▶ **Exercise material**:
+-------+

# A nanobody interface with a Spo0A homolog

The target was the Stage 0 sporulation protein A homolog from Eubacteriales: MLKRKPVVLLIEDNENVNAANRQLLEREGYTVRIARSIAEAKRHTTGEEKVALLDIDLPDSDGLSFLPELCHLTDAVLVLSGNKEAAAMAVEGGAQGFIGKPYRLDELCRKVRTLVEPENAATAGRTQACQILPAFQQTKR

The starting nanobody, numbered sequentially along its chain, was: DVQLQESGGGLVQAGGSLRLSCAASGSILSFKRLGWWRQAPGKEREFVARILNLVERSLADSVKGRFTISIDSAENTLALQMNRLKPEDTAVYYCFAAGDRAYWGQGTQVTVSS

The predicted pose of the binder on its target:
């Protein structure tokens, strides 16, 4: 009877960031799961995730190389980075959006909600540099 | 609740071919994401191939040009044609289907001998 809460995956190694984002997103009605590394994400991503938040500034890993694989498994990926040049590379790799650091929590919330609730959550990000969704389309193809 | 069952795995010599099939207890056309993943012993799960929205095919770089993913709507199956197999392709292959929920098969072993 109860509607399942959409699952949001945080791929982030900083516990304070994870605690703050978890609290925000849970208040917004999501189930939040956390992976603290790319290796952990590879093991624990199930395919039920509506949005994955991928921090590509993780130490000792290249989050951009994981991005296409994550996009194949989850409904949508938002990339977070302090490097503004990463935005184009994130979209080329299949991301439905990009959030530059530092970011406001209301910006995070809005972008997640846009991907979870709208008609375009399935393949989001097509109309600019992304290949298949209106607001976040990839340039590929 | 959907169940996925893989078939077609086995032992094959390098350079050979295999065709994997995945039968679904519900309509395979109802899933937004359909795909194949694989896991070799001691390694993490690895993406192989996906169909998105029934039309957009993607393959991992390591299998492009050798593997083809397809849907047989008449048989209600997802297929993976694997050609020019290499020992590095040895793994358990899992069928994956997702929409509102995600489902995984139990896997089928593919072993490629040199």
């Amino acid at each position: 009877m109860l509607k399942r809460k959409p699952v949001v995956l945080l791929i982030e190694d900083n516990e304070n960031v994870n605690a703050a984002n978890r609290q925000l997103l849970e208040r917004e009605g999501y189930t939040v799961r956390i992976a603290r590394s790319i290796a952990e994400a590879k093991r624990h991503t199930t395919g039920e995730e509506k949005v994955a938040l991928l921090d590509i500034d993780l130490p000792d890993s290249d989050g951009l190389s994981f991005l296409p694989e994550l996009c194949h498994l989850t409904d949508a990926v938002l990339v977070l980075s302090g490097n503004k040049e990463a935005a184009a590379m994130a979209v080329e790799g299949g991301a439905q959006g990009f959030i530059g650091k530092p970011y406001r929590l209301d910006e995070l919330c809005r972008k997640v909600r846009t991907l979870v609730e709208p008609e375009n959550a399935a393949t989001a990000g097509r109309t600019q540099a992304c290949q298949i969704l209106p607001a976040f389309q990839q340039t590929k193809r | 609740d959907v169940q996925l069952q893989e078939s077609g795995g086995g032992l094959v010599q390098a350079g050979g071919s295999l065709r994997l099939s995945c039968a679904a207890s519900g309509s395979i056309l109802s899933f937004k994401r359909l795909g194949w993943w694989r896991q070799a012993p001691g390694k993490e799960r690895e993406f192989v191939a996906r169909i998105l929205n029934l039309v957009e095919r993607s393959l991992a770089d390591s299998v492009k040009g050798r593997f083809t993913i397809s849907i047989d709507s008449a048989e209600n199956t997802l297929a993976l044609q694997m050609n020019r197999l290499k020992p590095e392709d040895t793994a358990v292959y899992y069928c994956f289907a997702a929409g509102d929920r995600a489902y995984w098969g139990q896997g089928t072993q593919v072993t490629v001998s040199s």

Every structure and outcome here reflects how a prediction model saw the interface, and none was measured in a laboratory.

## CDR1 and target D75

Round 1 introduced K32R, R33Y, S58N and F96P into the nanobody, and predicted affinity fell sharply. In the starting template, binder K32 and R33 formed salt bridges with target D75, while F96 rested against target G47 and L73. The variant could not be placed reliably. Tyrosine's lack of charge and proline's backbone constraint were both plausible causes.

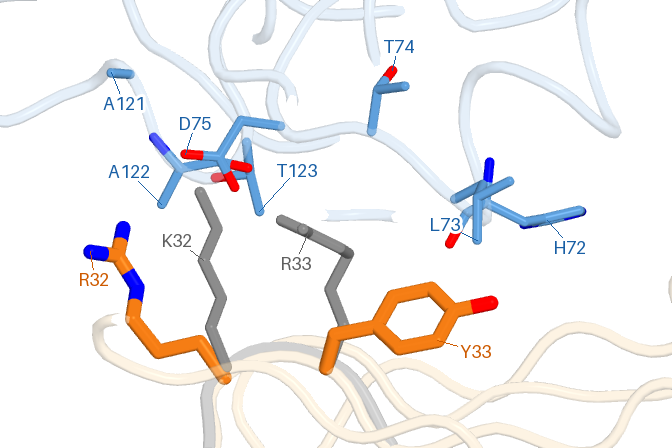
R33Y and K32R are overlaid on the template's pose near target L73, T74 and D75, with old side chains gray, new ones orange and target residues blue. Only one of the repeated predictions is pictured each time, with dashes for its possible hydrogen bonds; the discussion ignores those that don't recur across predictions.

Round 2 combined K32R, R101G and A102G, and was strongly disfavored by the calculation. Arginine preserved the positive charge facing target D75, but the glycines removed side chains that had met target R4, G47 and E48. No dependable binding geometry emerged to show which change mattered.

+-------+

▶ **Task goal**:
Would you output all of the entries above exactly, keeping the pictures out?

▶ **Response area**:
# A nanobody interface with a Spo0A homolog

The target was the Stage 0 sporulation protein A homolog from Eubacteriales: MLKRKPVVLLIEDNENVNAANRQLLEREGYTVRIARSIAEAKRHTTGEEKVALLDIDLPDSDGLSFLPELCHLTDAVLVLSGNKEAAAMAVEGGAQGFIGKPYRLDELCRKVRTLVEPENAATAGRTQACQILPAFQQTKR

The starting nanobody, numbered sequentially along its chain, was: DVQLQESGGGLVQAGGSLRLSCAASGSILSFKRLGWWRQAPGKEREFVARILNLVERSLADSVKGRFTISIDSAENTLALQMNRLKPEDTAVYYCFAAGDRAYWGQGTQVTVSS

The predicted pose of the binder on its target:
């Protein structure tokens, strides 16, 4: 009877960031799961995730190389980075959006909600540099 | 609740071919994401191939040009044609289907001998 809460995956190694984002997103009605590394994400991503938040500034890993694989498994990926040049590379790799650091929590919330609730959550990000969704389309193809 | 069952795995010599099939207890056309993943012993799960929205095919770089993913709507199956197999392709292959929920098969072993 109860509607399942959409699952949001945080791929982030900083516990304070994870605690703050978890609290925000849970208040917004999501189930939040956390992976603290790319290796952990590879093991624990199930395919039920509506949005994955991928921090590509993780130490000792290249989050951009994981991005296409994550996009194949989850409904949508938002990339977070302090490097503004990463935005184009994130979209080329299949991301439905990009959030530059530092970011406001209301910006995070809005972008997640846009991907979870709208008609375009399935393949989001097509109309600019992304290949298949209106607001976040990839340039590929 | 959907169940996925893989078939077609086995032992094959390098350079050979295999065709994997995945039968679904519900309509395979109802899933937004359909795909194949694989896991070799001691390694993490690895993406192989996906169909998105029934039309957009993607393959991992390591299998492009050798593997083809397809849907047989008449048989209600997802297929993976694997050609020019290499020992590095040895793994358990899992069928994956997702929409509102995600489902995984139990896997089928593919072993490629040199």
């Amino acid at each position: 009877m109860l509607k399942r809460k959409p699952v949001v995956l945080l791929i982030e190694d900083n516990e304070n960031v994870n605690a703050a984002n978890r609290q925000l997103l849970e208040r917004e009605g999501y189930t939040v799961r956390i992976a603290r590394s790319i290796a952990e994400a590879k093991r624990h991503t199930t395919g039920e995730e509506k949005v994955a938040l991928l921090d590509i500034d993780l130490p000792d890993s290249d989050g951009l190389s994981f991005l296409p694989e994550l996009c194949h498994l989850t409904d949508a990926v938002l990339v977070l980075s302090g490097n503004k040049e990463a935005a184009a590379m994130a979209v080329e790799g299949g991301a439905q959006g990009f959030i530059g650091k530092p970011y406001r929590l209301d910006e995070l919330c809005r972008k997640v909600r846009t991907l979870v609730e709208p008609e375009n959550a399935a393949t989001a990000g097509r109309t600019q540099a992304c290949q298949i969704l209106p607001a976040f389309q990839q340039t590929k193809r | 609740d959907v169940q996925l069952q893989e078939s077609g795995g086995g032992l094959v010599q390098a350079g050979g071919s295999l065709r994997l099939s995945c039968a679904a207890s519900g309509s395979i056309l109802s899933f937004k994401r359909l795909g194949w993943w694989r896991q070799a012993p001691g390694k993490e799960r690895e993406f192989v191939a996906r169909i998105l929205n029934l039309v957009e095919r993607s393959l991992a770089d390591s299998v492009k040009g050798r593997f083809t993913i397809s849907i047989d709507s008449a048989e209600n199956t997802l297929a993976l044609q694997m050609n020019r197999l290499k020992p590095e392709d040895t793994a358990v292959y899992y069928c994956f289907a997702a929409g509102d929920r995600a489902y995984w098969g139990q896997g089928t072993q593919v072993t490629v001998s040199s």

Every structure and outcome here reflects how a prediction model saw the interface, and none was measured in a laboratory.

## CDR1 and target D75

Round 1 introduced K32R, R33Y, S58N and F96P into the nanobody, and predicted affinity fell sharply. In the starting template, binder K32 and R33 formed salt bridges with target D75, while F96 rested against target G47 and L73. The variant could not be placed reliably. Tyrosine's lack of charge and proline's backbone constraint were both plausible causes.

R33Y and K32R are overlaid on the template's pose near target L73, T74 and D75, with old side chains gray, new ones orange and target residues blue. Only one of the repeated predictions is pictured each time, with dashes for its possible hydrogen bonds; the discussion ignores those that don't recur across predictions.

Round 2 combined K32R, R101G and A102G, and was strongly disfavored by the calculation. Arginine preserved the positive charge facing target D75, but the glycines removed side chains that had met target R4, G47 and E48. No dependable binding geometry emerged to show which change mattered.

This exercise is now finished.